##### Records to process

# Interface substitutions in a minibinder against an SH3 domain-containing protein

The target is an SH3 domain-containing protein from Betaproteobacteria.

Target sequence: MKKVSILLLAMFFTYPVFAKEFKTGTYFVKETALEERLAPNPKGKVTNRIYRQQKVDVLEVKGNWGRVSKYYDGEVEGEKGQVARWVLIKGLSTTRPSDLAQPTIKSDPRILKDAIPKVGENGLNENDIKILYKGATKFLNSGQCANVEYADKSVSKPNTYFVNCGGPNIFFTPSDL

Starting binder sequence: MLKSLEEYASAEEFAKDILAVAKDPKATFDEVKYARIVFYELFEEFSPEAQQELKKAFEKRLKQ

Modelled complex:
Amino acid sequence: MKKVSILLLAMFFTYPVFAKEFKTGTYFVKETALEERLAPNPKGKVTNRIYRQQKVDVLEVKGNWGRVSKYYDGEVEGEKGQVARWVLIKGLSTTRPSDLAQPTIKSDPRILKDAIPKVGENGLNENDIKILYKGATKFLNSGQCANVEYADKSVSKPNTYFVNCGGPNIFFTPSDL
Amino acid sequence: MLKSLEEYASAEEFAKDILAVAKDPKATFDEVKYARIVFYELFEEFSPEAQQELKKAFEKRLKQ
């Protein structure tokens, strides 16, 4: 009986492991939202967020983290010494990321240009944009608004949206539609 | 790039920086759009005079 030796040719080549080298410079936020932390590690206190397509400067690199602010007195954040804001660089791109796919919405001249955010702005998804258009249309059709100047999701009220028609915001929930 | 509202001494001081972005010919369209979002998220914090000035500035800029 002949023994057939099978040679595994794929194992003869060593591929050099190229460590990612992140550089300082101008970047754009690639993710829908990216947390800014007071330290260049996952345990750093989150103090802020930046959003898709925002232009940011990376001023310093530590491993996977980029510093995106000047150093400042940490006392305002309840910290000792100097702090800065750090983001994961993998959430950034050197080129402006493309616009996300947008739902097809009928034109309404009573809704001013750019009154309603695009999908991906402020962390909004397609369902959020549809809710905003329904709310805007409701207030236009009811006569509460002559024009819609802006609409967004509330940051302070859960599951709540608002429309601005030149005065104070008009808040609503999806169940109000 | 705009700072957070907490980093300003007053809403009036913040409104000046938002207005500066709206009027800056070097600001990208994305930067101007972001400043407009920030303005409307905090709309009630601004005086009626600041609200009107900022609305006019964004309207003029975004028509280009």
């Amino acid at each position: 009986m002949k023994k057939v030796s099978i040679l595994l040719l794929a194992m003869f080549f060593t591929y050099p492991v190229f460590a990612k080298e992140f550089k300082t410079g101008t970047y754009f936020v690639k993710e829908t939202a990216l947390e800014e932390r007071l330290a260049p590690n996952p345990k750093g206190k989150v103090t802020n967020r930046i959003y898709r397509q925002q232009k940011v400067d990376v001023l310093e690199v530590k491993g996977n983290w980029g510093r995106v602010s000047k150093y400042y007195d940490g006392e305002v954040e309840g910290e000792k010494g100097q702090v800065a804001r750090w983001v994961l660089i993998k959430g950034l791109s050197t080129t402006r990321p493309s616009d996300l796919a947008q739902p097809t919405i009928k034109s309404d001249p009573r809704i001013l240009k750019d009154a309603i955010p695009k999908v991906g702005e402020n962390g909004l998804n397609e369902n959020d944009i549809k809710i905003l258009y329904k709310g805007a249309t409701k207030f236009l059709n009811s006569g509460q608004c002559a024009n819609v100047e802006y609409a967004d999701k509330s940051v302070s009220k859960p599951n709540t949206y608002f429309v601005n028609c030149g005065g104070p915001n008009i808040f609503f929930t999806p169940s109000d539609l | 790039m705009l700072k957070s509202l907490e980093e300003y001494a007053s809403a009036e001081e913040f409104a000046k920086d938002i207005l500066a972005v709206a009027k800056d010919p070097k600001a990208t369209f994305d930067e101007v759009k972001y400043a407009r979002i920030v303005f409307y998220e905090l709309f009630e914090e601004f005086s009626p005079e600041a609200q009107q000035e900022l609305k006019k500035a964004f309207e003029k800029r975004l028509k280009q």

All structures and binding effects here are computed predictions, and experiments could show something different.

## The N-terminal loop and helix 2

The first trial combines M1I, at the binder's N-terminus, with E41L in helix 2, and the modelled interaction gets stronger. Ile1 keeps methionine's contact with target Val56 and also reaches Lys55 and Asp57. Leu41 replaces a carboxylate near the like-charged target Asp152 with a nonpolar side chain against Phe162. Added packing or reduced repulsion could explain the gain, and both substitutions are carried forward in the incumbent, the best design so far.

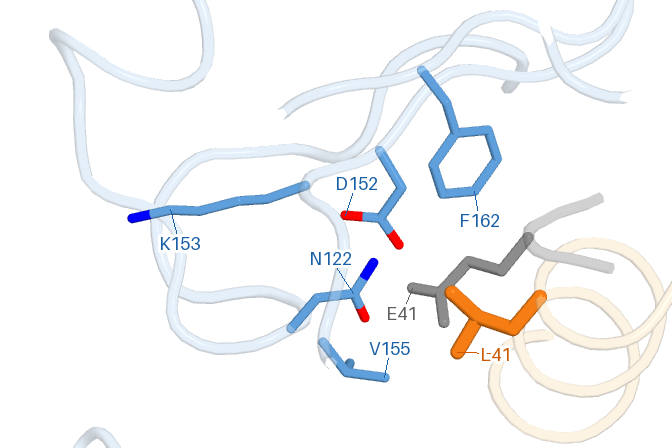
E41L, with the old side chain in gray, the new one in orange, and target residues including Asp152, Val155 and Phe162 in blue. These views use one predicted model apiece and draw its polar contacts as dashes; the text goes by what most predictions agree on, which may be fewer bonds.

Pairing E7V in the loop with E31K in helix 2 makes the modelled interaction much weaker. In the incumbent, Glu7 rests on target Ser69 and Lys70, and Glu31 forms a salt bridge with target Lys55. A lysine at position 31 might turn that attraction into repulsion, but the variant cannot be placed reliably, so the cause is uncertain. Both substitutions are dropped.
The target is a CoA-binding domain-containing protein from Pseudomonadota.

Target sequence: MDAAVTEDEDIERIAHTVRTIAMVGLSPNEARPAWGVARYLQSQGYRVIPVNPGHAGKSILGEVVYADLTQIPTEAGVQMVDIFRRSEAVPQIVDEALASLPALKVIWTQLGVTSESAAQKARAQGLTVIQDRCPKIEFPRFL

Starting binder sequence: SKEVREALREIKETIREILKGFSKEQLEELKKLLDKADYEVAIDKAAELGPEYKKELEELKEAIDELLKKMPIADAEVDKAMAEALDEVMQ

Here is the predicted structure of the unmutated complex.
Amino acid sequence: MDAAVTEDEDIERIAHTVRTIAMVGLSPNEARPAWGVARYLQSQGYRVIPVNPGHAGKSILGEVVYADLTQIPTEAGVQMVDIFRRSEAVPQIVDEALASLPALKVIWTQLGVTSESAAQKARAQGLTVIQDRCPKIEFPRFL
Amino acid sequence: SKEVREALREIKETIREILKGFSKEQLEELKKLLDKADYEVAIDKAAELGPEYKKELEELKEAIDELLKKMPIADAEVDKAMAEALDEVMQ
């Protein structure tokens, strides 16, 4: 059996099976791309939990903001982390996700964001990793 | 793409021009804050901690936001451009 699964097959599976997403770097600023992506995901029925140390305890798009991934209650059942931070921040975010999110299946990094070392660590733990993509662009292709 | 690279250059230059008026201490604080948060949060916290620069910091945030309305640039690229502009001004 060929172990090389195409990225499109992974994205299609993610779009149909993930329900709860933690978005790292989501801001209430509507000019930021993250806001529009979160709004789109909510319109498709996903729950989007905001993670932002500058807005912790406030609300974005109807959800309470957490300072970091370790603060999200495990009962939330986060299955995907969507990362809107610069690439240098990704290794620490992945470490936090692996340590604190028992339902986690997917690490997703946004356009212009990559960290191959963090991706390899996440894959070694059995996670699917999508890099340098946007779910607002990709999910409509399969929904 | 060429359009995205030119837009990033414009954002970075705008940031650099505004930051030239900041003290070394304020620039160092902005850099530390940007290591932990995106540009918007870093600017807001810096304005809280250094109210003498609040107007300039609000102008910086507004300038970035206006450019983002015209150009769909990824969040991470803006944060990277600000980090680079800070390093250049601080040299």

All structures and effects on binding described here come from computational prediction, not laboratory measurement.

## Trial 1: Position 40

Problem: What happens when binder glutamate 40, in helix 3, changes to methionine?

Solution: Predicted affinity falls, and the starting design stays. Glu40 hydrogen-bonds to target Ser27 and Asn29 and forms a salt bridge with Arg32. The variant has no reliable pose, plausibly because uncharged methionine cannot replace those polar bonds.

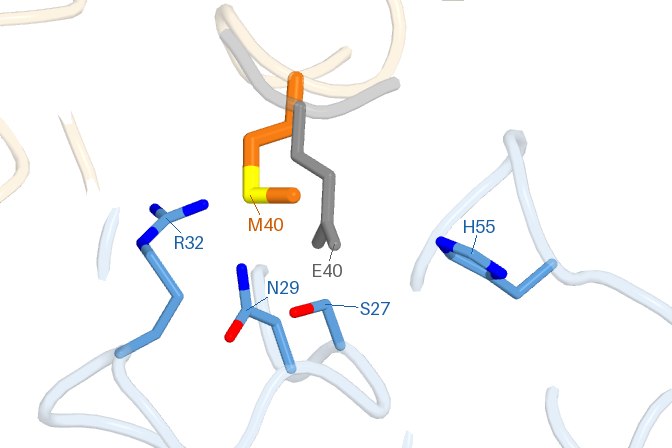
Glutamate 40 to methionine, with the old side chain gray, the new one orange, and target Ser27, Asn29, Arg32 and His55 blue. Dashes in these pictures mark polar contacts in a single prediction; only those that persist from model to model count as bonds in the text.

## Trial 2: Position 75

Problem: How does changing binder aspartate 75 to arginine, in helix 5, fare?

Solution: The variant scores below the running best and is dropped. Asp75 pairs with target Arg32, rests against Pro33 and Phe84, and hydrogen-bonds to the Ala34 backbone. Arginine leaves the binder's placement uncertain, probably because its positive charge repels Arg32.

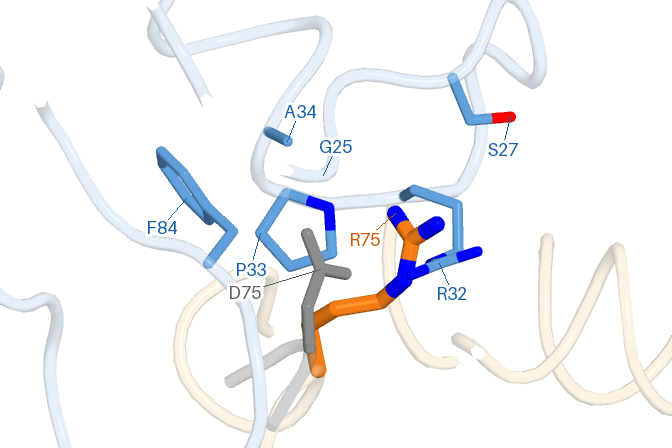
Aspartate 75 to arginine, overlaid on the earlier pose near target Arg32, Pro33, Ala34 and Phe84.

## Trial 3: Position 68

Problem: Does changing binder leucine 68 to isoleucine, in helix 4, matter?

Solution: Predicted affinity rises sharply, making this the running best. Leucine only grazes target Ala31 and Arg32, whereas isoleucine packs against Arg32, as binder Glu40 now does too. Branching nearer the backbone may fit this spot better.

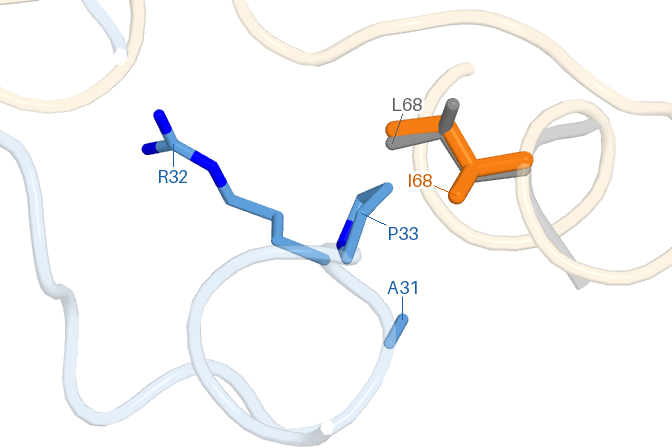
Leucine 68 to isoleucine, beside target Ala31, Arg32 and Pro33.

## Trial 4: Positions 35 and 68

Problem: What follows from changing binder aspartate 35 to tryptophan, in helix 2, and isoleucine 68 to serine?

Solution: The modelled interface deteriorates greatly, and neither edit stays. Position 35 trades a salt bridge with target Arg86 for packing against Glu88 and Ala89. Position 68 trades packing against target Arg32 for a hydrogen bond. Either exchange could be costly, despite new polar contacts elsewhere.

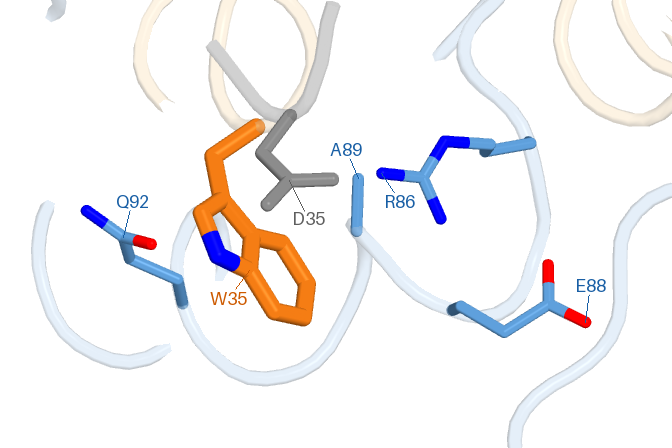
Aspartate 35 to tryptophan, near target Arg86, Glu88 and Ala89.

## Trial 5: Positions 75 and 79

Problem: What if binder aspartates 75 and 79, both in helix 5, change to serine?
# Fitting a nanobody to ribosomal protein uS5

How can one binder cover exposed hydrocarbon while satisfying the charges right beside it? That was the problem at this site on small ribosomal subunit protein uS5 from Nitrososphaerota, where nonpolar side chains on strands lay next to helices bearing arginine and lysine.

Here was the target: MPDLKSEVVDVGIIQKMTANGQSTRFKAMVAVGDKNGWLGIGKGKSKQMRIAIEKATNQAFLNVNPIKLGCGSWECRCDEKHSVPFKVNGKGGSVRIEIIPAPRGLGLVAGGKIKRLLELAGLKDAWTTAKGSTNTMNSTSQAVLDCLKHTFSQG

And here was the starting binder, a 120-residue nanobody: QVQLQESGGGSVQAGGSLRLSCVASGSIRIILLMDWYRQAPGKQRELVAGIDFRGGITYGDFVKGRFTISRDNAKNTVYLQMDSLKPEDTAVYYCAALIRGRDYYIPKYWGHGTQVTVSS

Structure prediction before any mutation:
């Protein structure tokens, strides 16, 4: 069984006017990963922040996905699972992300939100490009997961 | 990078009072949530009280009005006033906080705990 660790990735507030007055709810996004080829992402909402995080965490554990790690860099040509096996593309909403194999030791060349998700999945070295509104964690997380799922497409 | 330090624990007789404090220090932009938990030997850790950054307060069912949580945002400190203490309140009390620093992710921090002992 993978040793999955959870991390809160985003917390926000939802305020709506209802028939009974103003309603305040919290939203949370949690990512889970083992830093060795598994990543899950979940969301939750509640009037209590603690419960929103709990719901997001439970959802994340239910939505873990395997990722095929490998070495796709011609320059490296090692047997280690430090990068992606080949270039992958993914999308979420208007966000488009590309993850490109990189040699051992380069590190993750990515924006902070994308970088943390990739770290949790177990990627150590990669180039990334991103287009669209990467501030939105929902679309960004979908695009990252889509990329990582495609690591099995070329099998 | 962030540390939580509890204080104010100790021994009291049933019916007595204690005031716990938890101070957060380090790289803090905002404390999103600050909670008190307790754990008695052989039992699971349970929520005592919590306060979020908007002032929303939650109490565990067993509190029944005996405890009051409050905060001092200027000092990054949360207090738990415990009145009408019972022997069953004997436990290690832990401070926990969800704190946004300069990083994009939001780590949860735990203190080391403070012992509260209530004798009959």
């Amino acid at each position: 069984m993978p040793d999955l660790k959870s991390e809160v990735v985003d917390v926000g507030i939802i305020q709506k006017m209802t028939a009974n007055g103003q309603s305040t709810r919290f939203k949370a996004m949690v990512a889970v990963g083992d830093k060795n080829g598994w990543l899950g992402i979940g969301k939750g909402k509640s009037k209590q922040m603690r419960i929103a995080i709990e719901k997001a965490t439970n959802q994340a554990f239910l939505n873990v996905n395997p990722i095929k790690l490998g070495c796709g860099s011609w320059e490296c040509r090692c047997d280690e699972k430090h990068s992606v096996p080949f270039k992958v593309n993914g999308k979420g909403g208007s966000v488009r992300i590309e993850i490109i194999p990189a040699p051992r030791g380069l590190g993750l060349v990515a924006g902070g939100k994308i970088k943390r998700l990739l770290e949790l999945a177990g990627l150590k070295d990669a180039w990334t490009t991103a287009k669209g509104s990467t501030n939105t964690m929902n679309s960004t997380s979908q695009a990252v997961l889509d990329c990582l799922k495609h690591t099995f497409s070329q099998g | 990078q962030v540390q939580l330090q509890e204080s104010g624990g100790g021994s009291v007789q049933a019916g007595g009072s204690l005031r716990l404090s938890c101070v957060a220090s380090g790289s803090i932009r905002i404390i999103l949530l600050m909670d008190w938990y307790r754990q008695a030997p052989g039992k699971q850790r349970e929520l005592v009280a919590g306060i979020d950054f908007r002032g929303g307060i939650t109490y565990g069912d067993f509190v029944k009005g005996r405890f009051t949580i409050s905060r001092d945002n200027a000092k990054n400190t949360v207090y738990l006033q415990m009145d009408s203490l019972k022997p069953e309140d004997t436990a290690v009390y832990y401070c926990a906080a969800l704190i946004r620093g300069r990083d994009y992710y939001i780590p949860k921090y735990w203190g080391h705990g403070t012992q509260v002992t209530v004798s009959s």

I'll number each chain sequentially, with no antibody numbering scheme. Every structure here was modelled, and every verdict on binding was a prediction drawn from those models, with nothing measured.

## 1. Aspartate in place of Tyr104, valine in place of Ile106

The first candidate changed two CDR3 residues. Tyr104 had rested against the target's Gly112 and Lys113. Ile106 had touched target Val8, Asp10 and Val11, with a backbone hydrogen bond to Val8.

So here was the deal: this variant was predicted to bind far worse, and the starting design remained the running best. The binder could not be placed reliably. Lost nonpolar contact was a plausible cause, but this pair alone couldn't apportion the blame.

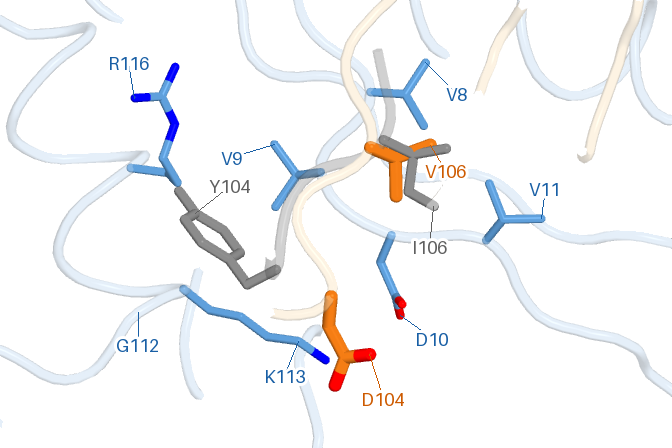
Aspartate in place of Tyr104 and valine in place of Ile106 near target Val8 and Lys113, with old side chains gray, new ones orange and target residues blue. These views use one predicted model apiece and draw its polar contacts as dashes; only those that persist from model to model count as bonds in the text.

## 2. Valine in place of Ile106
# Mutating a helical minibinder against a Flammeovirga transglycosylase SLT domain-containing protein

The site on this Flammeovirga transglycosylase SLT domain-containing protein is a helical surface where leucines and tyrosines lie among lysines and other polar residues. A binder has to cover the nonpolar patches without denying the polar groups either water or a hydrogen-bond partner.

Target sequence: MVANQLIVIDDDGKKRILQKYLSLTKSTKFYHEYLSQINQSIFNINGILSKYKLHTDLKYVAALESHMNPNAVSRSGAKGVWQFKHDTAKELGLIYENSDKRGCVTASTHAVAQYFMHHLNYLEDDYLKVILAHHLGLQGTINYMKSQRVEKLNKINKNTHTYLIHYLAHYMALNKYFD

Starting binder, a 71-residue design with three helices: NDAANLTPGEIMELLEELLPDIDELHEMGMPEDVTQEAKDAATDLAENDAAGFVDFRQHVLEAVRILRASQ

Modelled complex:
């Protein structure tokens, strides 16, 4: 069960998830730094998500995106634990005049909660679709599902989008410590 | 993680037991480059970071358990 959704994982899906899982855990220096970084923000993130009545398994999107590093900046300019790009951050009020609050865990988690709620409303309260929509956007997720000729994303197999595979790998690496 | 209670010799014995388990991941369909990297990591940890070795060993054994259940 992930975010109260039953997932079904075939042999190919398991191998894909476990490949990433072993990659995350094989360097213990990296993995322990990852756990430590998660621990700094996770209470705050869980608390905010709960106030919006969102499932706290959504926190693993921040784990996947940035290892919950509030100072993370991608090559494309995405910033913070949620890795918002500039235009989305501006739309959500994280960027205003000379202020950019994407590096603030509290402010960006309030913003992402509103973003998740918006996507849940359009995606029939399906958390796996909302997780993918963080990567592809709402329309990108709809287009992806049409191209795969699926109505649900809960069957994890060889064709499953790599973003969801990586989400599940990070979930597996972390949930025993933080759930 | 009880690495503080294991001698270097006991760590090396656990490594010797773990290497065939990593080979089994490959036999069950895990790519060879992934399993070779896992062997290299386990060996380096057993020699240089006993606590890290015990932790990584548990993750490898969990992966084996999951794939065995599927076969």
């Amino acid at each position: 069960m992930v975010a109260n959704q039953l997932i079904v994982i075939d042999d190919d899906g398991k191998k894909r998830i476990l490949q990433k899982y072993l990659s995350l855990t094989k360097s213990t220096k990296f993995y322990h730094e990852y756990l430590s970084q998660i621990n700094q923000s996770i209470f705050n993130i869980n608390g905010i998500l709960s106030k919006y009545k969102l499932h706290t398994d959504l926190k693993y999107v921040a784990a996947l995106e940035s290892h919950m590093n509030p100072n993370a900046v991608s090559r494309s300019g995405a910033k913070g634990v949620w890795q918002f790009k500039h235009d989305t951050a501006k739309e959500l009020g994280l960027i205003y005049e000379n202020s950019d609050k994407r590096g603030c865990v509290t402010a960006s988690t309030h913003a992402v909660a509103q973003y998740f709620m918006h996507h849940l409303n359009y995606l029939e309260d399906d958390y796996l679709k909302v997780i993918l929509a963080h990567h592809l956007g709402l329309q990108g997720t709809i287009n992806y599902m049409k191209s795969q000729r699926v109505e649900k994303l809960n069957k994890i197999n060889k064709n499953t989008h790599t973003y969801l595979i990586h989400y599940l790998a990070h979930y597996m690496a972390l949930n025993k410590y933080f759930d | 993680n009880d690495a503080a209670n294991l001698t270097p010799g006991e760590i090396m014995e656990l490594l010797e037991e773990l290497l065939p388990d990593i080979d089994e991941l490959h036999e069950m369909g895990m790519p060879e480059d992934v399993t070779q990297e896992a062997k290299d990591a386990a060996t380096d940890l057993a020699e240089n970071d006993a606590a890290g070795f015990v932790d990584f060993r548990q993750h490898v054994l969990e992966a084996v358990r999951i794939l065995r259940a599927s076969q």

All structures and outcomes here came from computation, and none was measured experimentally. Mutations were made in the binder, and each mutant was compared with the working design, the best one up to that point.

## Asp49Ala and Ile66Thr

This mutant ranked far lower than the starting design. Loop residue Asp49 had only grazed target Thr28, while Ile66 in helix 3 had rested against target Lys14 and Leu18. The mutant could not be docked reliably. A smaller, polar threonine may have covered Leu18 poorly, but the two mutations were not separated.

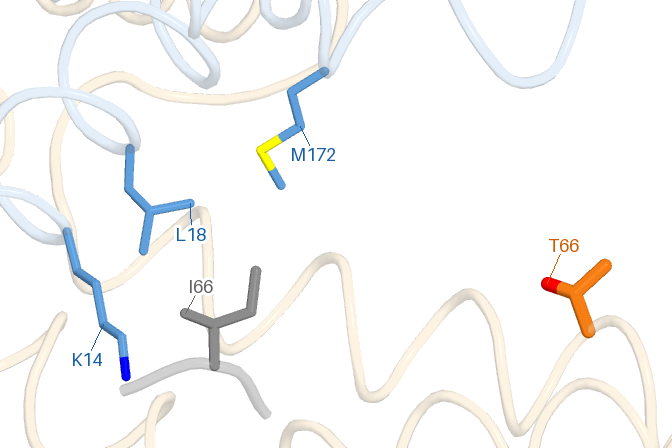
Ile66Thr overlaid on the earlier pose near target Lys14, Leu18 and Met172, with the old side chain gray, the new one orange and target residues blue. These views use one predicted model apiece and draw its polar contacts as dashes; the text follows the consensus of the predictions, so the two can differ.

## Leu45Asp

##########

* **Task instructions**
Nothing but the lines above, starting at the line that contains "## Trial 1: Position 40" and ending at the line that contains "## Trial 4: Positions 35 and 68", should be given again, exactly and without the pictures.

* **Solution below**
## Trial 1: Position 40

Problem: What happens when binder glutamate 40, in helix 3, changes to methionine?

Solution: Predicted affinity falls, and the starting design stays. Glu40 hydrogen-bonds to target Ser27 and Asn29 and forms a salt bridge with Arg32. The variant has no reliable pose, plausibly because uncharged methionine cannot replace those polar bonds.

Glutamate 40 to methionine, with the old side chain gray, the new one orange, and target Ser27, Asn29, Arg32 and His55 blue. Dashes in these pictures mark polar contacts in a single prediction; only those that persist from model to model count as bonds in the text.

## Trial 2: Position 75

Problem: How does changing binder aspartate 75 to arginine, in helix 5, fare?

Solution: The variant scores below the running best and is dropped. Asp75 pairs with target Arg32, rests against Pro33 and Phe84, and hydrogen-bonds to the Ala34 backbone. Arginine leaves the binder's placement uncertain, probably because its positive charge repels Arg32.

Aspartate 75 to arginine, overlaid on the earlier pose near target Arg32, Pro33, Ala34 and Phe84.

## Trial 3: Position 68

Problem: Does changing binder leucine 68 to isoleucine, in helix 4, matter?

Solution: Predicted affinity rises sharply, making this the running best. Leucine only grazes target Ala31 and Arg32, whereas isoleucine packs against Arg32, as binder Glu40 now does too. Branching nearer the backbone may fit this spot better.

Leucine 68 to isoleucine, beside target Ala31, Arg32 and Pro33.

## Trial 4: Positions 35 and 68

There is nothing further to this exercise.